Abstract

SUMMARY Fluid flow in the Earth’s crust plays an important role in a number of geological processes. In relatively tight rock formations such flow is usually controlled by open macrofractures, with significant implications for ground water flow and hydrocarbon reservoir management. The movement of fluids in the fractured media will result in changes in the pore pressure and consequently will cause changes to the effective stress, traction and elastic properties. The main purpose of this study is to numerically examine the effect of pore pressure changes on seismic wave propagation (i.e. the effects of pore pressures on amplitude, arrival time, frequency content). This is achieved by using dual simulations of fluid flow and seismic propagation in a common 2-D fracture network. Note that the dual simulations are performed separately as the coupled simulations of fluid flow and seismic wave propagations in such fracture network is not possible because the timescales of fluid flow and wave propagation are considerably different (typically, fluid flows in hours, whereas wave propagation in seconds).
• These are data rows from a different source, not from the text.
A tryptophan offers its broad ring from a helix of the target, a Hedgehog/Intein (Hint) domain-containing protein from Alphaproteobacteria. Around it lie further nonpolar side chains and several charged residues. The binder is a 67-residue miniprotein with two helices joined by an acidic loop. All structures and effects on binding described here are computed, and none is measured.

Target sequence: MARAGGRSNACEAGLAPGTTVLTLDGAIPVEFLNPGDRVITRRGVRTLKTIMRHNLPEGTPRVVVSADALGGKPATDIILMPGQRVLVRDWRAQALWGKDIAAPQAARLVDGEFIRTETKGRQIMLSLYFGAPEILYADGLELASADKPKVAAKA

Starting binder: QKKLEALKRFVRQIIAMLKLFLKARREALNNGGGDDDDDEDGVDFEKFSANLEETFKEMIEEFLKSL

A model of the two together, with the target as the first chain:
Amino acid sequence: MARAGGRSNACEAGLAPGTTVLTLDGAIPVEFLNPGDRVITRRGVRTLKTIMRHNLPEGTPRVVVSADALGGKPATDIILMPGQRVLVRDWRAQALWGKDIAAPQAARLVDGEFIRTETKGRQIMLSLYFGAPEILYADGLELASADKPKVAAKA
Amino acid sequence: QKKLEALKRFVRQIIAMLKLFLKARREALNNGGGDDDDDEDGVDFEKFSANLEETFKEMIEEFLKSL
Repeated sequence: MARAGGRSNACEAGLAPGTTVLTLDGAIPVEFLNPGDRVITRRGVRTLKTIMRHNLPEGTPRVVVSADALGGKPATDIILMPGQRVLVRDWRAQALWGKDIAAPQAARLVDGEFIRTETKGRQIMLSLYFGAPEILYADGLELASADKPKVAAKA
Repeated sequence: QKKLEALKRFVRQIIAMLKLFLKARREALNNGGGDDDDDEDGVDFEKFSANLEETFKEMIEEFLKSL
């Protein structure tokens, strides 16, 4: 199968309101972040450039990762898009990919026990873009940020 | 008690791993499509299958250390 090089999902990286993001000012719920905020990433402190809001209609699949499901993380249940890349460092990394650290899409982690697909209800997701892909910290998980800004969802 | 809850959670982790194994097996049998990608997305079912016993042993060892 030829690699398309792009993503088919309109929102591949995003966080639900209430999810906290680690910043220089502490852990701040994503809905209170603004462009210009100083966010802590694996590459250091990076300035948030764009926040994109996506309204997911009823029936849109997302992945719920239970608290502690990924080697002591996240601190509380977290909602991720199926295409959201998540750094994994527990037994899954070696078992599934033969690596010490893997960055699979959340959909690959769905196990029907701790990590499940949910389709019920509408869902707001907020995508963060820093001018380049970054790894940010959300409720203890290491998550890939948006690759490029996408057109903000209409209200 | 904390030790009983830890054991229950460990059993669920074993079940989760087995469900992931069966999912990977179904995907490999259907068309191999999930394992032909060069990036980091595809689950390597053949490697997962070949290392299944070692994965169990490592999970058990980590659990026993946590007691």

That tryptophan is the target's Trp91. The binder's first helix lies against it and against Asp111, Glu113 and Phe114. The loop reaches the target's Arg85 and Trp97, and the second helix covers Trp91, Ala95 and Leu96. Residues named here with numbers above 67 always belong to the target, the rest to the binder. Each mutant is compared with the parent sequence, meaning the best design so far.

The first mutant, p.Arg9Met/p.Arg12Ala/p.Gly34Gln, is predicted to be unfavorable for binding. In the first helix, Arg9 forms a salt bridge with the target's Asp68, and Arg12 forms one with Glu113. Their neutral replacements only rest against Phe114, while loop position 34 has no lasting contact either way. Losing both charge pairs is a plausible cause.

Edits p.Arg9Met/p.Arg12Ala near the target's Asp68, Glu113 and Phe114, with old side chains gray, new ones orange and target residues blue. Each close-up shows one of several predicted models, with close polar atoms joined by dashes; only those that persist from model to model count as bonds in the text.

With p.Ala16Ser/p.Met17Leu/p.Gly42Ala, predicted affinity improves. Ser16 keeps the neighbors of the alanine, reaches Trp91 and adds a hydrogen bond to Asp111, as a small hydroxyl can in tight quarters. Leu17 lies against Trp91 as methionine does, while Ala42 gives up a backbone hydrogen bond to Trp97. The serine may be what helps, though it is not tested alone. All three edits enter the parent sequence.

The flow simulation updates the pore pressure at consecutive time steps, and thus the elastic properties of the rock, for the seismic modelling. In other words, during each time step of the flow simulations, we compute the elastic response corresponding to the pore pressure distribution. The relationship between pore pressure and fractures is linked via an empirical relationship given by Schoenberg and the elastic response of fractures is computed using the equivalent medium theory described by Hudson and Liu. Therefore, we can evaluate the possibility of inferring the changes of fluid properties directly from seismic data. Our results indicate that P waves are not as sensitive to pore pressure changes as S and coda (or scattered) waves. The increase in pore pressure causes a shift of the energy towards lower frequencies, as shown from the spectrum (as a result of scattering attenuation). Another important observation is that the fluid effects on the wavefield vary significantly with the source‐receiver direction, that is, the azimuth relative to the fracture orientation. These results have significant implications for the characterization of naturally fractured reservoirs using seismic methods, and may impact on experimental design to infer such attributes in a real reservoir situation, particularly in acquiring time-lapse seismic data.